The 100,000 victims show the ineffectiveness of the system, particularly due to communication difficulties. The excess of notes that overwhelm the health officials leads the Minister to ask for synthetic synoptic tables, but this intervention turns out to be too late. Furthermore, there is harmful competition between the medical profession and the authorities, the latter trying to undermine the severity of illness.
If the system implemented is ultimately ineffective to treat the disease, Cadet underlines that it was a “ formidable means of investigation and control of the company “For the July monarchy, capable, which is to show” To the opinion that the government attaches importance to the fight against the scourge and does not intend to abandon the people. Around the fight against miasmas establishes an awareness of hygiene rules to avoid unhealthiness in all places, these being imprints of moral reasons and imposed on the poorest classes. The fact remains that the acquired habits vanished quickly.
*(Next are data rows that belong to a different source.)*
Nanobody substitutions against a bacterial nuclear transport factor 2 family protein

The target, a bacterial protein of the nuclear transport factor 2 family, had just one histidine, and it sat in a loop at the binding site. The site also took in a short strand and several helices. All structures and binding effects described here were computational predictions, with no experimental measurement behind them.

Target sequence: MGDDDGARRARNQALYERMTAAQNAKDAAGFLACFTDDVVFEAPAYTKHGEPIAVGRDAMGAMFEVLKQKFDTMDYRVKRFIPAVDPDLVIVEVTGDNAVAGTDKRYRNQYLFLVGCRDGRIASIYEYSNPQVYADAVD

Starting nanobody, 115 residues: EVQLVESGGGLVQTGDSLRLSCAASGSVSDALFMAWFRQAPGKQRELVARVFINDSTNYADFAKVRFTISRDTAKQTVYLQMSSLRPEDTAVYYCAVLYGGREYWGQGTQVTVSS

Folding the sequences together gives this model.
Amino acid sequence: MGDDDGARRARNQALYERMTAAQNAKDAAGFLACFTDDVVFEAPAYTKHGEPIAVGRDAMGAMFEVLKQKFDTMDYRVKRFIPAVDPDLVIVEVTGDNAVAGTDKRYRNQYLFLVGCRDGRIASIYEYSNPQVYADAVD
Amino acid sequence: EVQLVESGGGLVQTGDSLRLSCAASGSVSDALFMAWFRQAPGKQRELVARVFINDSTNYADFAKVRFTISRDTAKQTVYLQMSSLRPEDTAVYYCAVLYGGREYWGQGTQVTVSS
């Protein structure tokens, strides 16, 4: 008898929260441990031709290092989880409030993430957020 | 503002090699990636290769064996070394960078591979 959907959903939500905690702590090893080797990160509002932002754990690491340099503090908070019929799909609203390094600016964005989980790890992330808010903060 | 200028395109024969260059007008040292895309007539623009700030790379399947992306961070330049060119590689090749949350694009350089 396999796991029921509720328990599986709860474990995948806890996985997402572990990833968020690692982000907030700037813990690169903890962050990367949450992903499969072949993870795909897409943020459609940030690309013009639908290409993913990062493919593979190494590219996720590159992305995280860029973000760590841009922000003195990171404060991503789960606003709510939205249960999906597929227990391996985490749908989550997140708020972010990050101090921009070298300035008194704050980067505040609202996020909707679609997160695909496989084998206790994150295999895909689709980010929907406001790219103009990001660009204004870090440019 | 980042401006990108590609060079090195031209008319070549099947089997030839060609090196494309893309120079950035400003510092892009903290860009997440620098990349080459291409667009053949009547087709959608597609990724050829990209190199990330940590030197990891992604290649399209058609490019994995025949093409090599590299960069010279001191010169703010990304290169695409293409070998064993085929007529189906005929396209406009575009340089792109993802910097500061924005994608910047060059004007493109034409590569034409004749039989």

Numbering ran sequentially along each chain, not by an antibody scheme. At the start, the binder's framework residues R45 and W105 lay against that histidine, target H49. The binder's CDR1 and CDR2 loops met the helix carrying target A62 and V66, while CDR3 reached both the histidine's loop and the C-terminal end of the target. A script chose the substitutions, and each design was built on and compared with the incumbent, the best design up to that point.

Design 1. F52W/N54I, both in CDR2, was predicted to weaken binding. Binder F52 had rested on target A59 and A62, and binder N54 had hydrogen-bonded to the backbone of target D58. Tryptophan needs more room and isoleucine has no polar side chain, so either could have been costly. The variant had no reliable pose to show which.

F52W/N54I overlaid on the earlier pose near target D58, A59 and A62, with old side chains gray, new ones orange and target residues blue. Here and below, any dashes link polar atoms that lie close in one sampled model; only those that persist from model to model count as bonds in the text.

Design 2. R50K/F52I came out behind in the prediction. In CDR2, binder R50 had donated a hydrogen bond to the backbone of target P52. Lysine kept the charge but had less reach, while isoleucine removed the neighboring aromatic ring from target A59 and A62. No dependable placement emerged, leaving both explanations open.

In terms of treatments, medicine remains very helpless by having only leeches, blades, herbal teas and the sweaty. However, large medical figures are trying to impose their methods. François Broussais considers that cholera is a very acute gastroenteritis and advocates anti-inflammatory treatment with the application of leeches. François Magendie says that it is an anemia of the organism characterized by a drop in tone and that it is therefore necessary to fight against cooling and stimulate the organism.
Faced with different therapeutic methods, patients doubt the effectiveness of medicine which, as cadet emphasizes, only mobilizes remedies and little drugs. Faced with this helplessness, and above all confronted with the lack of doctors, the populations tend to turn to the “ empirical », A diversity of characters who provide care of official medicine.
From Sarthe to Mayotte
At a time when these lines are written, France is undergoing a new attack on cholera – far from the metropolis, in Mayotte, but as in 1832 it was nonetheless a total social fact. It is possible to compare the case of Sarthe and this French department. The first analogy would be the progression of the disease in the most disadvantaged social categories, in particular populations deprived of running water. Beyond that, it should be noted that the biology of the disease, as well as the conditions favorable to its development, are today well known.
However, the efforts of health professionals currently present in the field and armed with a vaccine suffice to curb this epidemic (or the following), if it is not considered a total political fact ? This epidemic, at the cost of the dead and the sufferings it generates, reminds us that tackling misery, a fortiori Thousands of kilometers from Paris, is an issue that goes beyond political policy, always a decay, and on the contrary requires a deep commitment.
Nicolas Cadet’s work helps us to question such emergence in our present. It offers us the possibility of a documented historical observation confirming that health is not an individual fact, but also a social and political fact. According to him, health disasters are exposed to society. This is why it is necessary to scrutinize them with the greatest attention.